Before receiving the American Humane Association’s Medal of Courage, Capa, a 10-year-old German shepherd, was awarded the Navy and Marine Corps Commendation Medal for meritorious service during his deployments in Iraq with handler U.S. Navy Master-at-Arms Petty Officer 2nd Class Megan Wooster. Capa worked at detecting explosives and providing security while on deployment and even participated in missions protecting the president of the United States, first lady, and secretary of defense. Though Wooster remains on deployment, Capa is enjoying a well-deserved retirement under the watchful eye of Megan’s mother Kim Staymate.
As Capa’s self-described grandmother, Staymate said it was “very heartwarming” to participate in the ceremony. “These dogs are everything to their handlers,” she said. “They are family and their life-link and their safety. It means a lot for them to be honored.”
Coffee, a 13-year-old chocolate lab, served three tours in Afghanistan as a bomb-sniffing Army dog, all with handler U.S. Army Sgt. 1st Class James Bennett. Over their nine-and-a-half years of service together they sniffed out IEDs and faced deadly ambushes from Taliban fighters who specifically targeted military working dogs as high-value targets. But Coffee and Bennett always brought back every soldier they were sent to protect. The work led to an incredible bond between the two.
“When we deployed it was just me and her,” Bennett said. “This is a unit. One dog and one handler is a unit. The bond really comes in the living. You’re living with this partner of yours 24/7, 365 days. It’s you and her.”
It was Bennett’s wife Lindsay that first encouraged him to nominate Coffee for the Medal of Courage because she saved not only the other soldiers’ lives but Bennett’s.
Ranger, an eight-year-old black lab, served with the Marines in both Afghanistan and Iraq uncovering IEDs and saving lives. While deployed, Ranger had a heat stroke and was retired from military service in 2012. Kirk Adams, a retired police sergeant, and his wife adopted him shortly thereafter.
Ranger was diagnosed with cancer after Adams adopted him. He recently had surgery and went through chemotherapy. While Ranger is still battling the cancer, his energy level was high at the ceremony, and he was very excited to receive his medal.
“I was moved emotionally because, you know, I obviously haven’t been to a theater of war so I don’t know what they have to endure but, certainly, I know that he has been through a lot,” Adams said. “I’m just grateful that American Humane and Ms. Pope have chosen to honor these dogs. It means a great deal to me that he gets the recognition that he deserves.”

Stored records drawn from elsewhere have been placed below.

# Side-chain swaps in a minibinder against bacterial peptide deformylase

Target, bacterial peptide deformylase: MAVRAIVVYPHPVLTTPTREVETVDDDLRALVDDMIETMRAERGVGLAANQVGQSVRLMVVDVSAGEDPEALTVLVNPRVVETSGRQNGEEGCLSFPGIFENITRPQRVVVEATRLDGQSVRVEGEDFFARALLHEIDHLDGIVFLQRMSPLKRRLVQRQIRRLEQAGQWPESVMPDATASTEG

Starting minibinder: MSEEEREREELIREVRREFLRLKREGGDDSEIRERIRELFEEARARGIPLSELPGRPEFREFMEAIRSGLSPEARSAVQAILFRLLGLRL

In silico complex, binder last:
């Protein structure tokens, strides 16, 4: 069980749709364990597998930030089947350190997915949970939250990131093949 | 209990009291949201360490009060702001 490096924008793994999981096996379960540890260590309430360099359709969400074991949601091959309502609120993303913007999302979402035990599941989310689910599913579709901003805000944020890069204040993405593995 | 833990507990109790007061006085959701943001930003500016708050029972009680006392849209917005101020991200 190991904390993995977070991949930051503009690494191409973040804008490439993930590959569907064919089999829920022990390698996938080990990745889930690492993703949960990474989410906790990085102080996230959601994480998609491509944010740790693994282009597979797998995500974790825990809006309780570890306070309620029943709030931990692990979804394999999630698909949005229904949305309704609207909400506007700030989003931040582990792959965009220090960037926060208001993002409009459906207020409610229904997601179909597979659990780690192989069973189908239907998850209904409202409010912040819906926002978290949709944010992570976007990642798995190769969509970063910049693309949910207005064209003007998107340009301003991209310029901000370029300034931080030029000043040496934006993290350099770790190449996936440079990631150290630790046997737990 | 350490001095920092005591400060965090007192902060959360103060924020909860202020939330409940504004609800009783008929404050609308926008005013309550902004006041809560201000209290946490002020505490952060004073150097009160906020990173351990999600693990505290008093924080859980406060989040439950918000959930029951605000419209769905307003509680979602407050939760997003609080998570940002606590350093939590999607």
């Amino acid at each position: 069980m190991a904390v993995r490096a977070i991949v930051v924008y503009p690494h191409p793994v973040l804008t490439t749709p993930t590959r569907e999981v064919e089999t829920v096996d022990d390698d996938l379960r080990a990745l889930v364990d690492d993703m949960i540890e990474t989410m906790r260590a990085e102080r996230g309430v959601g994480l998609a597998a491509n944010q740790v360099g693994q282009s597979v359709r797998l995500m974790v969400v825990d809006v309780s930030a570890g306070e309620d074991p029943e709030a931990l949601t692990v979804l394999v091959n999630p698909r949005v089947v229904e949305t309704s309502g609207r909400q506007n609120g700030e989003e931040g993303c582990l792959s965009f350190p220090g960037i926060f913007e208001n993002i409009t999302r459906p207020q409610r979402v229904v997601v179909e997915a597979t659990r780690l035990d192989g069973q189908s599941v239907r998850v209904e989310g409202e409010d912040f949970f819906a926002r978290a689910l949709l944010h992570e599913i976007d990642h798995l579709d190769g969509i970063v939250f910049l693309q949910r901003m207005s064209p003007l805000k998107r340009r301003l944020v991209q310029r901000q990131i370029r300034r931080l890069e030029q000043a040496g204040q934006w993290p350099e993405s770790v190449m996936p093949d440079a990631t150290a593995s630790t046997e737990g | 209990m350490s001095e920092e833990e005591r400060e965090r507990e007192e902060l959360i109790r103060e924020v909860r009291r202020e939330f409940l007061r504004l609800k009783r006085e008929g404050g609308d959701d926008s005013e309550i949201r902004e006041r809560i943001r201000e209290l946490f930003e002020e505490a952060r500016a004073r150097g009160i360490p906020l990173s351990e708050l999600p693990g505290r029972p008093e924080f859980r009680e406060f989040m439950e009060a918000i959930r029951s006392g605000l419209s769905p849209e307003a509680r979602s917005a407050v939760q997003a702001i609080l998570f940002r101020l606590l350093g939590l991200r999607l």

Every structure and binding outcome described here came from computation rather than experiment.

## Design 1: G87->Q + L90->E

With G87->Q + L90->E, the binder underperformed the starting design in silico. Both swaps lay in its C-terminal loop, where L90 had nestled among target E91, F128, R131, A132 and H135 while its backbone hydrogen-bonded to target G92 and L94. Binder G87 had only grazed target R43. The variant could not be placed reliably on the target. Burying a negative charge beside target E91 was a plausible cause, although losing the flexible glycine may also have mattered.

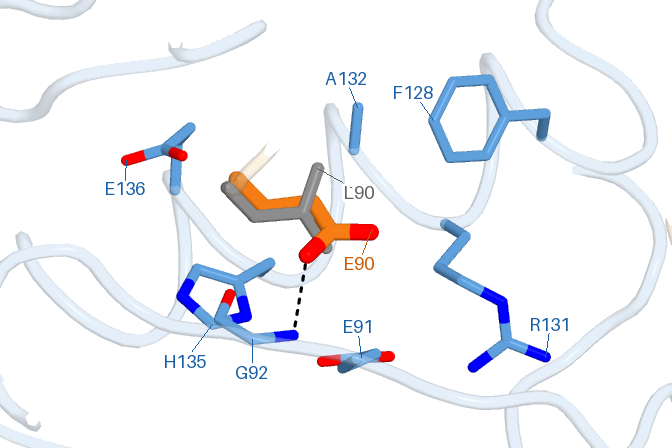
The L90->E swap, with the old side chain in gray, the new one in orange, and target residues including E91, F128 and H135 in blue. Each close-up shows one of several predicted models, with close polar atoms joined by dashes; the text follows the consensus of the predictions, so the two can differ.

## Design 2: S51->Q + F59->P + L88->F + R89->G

Gabe, a yellow lab, served in more than 200 combat missions in Iraq as a specialized search dog with the Army. Working with his handler, United States Army Sgt. 1st Class Chuck Shuck, he helped find 26 explosives and weapons caches throughout the country. In 2013, he passed away peacefully while being held in Shuck’s arms.

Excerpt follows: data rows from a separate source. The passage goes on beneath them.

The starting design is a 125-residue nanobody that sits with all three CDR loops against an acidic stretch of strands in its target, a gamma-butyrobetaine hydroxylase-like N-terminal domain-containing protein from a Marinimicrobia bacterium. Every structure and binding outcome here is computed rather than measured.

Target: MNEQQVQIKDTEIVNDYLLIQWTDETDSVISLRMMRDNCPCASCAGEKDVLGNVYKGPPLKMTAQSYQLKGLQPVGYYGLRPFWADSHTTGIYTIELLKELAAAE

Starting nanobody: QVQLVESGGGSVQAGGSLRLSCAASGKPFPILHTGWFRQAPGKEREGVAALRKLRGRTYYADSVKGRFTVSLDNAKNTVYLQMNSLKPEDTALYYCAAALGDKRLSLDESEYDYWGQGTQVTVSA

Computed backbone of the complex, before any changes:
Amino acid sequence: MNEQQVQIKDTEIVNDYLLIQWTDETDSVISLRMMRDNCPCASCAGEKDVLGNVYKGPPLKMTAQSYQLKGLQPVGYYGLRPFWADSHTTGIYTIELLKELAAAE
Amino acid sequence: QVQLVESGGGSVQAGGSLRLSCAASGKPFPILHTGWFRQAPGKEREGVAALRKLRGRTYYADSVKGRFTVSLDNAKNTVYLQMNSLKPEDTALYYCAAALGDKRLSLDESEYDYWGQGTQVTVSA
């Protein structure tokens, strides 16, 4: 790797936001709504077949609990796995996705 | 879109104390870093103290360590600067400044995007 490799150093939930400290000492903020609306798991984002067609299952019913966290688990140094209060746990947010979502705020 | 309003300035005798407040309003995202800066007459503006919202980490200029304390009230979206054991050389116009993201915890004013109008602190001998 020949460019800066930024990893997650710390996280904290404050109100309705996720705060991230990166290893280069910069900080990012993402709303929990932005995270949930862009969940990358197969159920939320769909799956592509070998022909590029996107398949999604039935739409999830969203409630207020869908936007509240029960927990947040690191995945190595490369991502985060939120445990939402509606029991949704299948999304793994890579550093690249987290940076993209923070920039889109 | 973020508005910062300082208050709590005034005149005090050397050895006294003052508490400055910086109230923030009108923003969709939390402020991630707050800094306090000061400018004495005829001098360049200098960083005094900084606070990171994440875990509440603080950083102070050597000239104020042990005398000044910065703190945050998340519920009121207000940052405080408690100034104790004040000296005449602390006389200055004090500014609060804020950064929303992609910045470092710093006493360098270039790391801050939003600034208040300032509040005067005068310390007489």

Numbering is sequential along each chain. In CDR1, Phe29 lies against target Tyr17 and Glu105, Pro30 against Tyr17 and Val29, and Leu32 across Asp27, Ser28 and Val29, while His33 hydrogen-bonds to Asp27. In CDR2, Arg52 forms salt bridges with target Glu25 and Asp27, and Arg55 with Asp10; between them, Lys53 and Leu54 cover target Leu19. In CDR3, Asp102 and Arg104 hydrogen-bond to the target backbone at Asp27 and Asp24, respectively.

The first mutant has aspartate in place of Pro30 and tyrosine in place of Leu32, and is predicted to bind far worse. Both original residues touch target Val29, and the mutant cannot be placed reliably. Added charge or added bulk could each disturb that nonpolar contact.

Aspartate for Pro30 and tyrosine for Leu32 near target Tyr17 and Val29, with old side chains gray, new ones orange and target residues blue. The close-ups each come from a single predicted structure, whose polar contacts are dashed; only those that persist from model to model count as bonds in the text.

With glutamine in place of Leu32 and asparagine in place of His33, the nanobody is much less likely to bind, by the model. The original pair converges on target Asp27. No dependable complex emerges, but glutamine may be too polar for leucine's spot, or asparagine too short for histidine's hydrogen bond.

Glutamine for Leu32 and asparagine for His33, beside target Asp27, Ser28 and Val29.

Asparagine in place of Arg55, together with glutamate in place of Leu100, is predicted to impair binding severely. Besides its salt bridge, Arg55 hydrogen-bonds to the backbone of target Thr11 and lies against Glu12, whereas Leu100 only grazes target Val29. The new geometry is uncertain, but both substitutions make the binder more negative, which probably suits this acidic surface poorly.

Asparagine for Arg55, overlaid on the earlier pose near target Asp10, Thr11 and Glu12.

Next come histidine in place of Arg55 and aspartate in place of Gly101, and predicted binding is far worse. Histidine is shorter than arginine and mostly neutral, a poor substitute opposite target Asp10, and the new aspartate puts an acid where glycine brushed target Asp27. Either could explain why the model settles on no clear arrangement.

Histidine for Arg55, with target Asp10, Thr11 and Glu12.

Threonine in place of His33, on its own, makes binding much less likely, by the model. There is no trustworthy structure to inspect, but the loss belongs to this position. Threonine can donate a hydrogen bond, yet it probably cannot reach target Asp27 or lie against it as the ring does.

“Before I got Gabe, I don’t want to say I didn’t like dogs but I didn’t do all the slobber and the dog hair. The military gave the opportunity for the dog school and I said ‘why not?'” Shuck said. “I went there and getting Gabe on that second day of school was, I mean, I instantly fell in love. In the four-and-a-half years I was with him there was only one day I didn’t actually see him.”
Shuck said it was important to him to see not only Gabe honored but the other military working dogs as well.
“Every bullet, even if it was just one bullet, that you found was potentially a bullet that a sniper could use on an American soldier,” he said. “To be with the other four handlers and hearing their stories, it’s just very humbling, I’m honored.”